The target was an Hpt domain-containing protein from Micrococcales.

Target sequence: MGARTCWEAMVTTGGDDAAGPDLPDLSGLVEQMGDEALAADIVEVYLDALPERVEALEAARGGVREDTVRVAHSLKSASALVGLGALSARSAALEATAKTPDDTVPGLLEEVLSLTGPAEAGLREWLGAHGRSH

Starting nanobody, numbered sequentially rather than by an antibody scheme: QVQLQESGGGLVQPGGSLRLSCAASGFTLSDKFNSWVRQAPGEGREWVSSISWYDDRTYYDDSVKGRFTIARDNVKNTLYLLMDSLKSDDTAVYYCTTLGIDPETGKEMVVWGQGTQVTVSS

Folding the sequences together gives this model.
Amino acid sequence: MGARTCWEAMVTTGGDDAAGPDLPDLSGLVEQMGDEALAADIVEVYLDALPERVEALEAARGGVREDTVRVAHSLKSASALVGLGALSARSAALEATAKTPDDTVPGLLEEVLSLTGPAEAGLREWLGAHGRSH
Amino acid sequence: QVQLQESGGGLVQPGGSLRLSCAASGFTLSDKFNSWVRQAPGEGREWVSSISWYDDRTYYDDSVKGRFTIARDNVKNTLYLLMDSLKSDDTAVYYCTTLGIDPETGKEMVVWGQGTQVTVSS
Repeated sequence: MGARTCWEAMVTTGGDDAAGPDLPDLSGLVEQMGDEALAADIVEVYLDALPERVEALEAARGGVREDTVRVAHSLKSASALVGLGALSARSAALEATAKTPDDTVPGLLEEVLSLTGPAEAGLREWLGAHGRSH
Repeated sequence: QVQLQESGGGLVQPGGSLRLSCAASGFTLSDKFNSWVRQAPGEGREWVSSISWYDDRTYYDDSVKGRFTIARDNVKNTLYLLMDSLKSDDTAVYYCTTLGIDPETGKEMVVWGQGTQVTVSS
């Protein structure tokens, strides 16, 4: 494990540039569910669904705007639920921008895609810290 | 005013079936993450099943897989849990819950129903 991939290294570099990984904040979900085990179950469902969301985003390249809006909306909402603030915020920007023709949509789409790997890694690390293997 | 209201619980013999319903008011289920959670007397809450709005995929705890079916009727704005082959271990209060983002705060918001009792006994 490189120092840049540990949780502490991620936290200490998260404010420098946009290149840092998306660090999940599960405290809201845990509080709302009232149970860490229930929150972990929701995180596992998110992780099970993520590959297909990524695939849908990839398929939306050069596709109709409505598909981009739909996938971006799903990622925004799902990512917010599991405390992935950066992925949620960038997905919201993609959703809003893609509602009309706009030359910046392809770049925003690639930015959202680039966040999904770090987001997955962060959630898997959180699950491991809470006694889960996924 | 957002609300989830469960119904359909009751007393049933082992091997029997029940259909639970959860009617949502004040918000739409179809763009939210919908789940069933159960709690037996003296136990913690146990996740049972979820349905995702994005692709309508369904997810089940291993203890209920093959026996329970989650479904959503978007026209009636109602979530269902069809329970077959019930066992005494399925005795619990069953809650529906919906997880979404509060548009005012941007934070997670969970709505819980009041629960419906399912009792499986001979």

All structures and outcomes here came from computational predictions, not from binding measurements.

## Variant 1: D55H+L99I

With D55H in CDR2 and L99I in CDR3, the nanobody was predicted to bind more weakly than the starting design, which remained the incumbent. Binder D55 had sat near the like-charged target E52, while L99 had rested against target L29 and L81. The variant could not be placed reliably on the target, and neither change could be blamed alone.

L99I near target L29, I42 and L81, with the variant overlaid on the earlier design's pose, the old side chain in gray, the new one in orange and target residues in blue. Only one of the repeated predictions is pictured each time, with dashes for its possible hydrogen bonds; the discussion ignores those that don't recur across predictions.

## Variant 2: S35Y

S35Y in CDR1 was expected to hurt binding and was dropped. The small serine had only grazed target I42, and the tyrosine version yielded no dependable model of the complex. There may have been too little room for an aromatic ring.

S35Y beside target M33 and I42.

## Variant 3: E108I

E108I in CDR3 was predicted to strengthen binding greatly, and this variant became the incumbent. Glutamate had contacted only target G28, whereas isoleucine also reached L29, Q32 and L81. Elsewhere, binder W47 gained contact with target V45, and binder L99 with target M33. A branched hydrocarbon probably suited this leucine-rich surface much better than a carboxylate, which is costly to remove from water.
· · · · · · ·
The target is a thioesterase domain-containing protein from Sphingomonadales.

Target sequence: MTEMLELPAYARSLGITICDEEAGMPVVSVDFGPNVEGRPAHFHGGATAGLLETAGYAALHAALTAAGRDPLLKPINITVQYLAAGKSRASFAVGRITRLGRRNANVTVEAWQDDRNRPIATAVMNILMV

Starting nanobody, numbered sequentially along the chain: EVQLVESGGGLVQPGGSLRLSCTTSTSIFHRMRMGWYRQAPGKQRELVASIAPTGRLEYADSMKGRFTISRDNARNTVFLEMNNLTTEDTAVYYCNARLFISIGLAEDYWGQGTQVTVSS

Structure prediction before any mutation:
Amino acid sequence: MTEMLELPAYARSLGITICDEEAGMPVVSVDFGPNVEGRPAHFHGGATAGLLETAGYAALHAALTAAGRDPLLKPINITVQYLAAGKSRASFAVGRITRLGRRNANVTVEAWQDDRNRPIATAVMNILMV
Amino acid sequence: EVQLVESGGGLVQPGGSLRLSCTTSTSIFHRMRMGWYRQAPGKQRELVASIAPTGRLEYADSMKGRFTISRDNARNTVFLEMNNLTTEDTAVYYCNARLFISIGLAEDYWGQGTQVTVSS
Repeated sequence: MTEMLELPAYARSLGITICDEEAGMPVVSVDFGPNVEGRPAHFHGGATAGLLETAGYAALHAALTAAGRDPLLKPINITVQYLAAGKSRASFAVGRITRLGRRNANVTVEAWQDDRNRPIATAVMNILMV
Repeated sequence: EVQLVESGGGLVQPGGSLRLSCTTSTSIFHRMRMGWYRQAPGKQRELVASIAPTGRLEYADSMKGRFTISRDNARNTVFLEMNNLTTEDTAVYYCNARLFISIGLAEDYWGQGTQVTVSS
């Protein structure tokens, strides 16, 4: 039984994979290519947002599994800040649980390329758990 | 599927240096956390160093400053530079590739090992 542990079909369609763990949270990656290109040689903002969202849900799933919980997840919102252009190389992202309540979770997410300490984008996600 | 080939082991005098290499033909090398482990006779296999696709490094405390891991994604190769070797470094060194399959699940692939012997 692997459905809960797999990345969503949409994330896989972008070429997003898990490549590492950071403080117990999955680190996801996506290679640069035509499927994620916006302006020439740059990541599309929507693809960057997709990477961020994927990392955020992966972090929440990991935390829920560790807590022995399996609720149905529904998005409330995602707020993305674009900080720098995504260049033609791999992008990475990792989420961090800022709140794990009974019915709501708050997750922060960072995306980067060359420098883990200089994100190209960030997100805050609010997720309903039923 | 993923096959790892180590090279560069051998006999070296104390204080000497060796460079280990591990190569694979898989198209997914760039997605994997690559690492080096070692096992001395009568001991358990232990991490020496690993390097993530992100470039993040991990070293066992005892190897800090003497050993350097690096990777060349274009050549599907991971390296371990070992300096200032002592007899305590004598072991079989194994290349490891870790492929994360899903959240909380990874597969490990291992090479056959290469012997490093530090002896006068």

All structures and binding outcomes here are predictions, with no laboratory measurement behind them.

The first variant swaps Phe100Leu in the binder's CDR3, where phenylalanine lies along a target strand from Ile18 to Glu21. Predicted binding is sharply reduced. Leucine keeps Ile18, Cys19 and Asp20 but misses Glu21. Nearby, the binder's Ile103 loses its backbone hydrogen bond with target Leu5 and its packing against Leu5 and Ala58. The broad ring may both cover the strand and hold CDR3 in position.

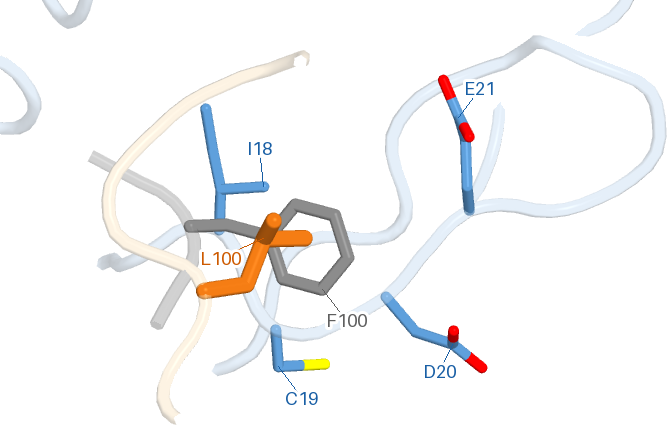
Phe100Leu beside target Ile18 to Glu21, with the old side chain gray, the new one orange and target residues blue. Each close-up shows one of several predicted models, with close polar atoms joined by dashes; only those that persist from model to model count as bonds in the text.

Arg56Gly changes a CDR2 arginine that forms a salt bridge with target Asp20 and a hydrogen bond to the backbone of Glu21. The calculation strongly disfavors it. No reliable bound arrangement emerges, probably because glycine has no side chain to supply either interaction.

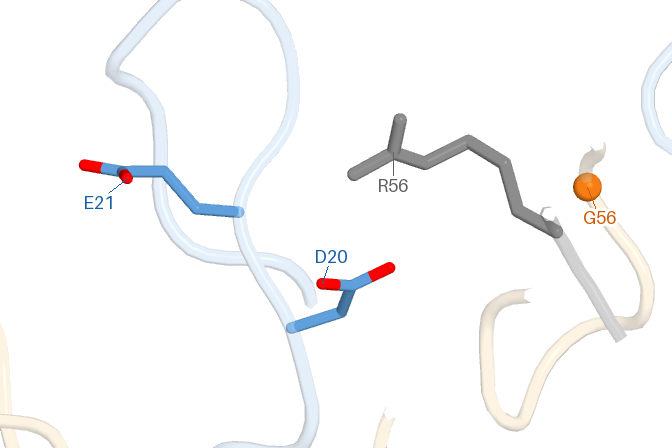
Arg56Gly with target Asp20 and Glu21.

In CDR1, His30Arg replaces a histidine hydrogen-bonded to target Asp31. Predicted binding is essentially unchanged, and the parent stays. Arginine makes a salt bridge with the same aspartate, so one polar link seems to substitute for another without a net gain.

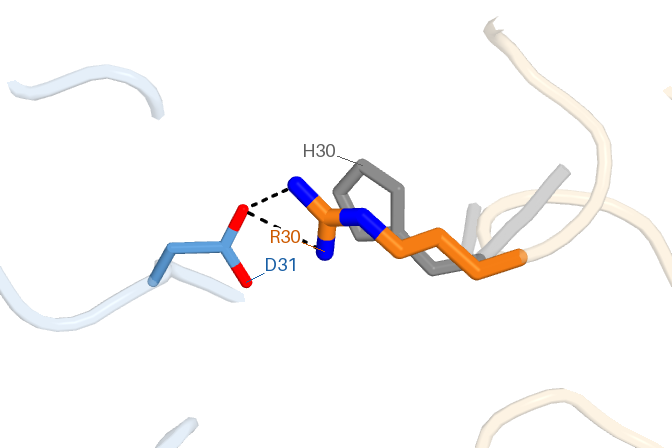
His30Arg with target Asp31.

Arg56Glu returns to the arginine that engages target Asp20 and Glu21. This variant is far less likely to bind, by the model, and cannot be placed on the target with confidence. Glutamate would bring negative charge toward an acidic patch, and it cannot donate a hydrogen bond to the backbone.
· · · · · · ·
**REQUIRED ACTION**
From the line containing "All structures and outcomes" down to the line containing "E108I in CDR3" in the material above, reproduce every line exactly, including the two end lines.

**COMPLETED EXERCISE**
All structures and outcomes here came from computational predictions, not from binding measurements.

## Variant 1: D55H+L99I

With D55H in CDR2 and L99I in CDR3, the nanobody was predicted to bind more weakly than the starting design, which remained the incumbent. Binder D55 had sat near the like-charged target E52, while L99 had rested against target L29 and L81. The variant could not be placed reliably on the target, and neither change could be blamed alone.

L99I near target L29, I42 and L81, with the variant overlaid on the earlier design's pose, the old side chain in gray, the new one in orange and target residues in blue. Only one of the repeated predictions is pictured each time, with dashes for its possible hydrogen bonds; the discussion ignores those that don't recur across predictions.

## Variant 2: S35Y

S35Y in CDR1 was expected to hurt binding and was dropped. The small serine had only grazed target I42, and the tyrosine version yielded no dependable model of the complex. There may have been too little room for an aromatic ring.

S35Y beside target M33 and I42.

## Variant 3: E108I

E108I in CDR3 was predicted to strengthen binding greatly, and this variant became the incumbent. Glutamate had contacted only target G28, whereas isoleucine also reached L29, Q32 and L81. Elsewhere, binder W47 gained contact with target V45, and binder L99 with target M33. A branched hydrocarbon probably suited this leucine-rich surface much better than a carboxylate, which is costly to remove from water.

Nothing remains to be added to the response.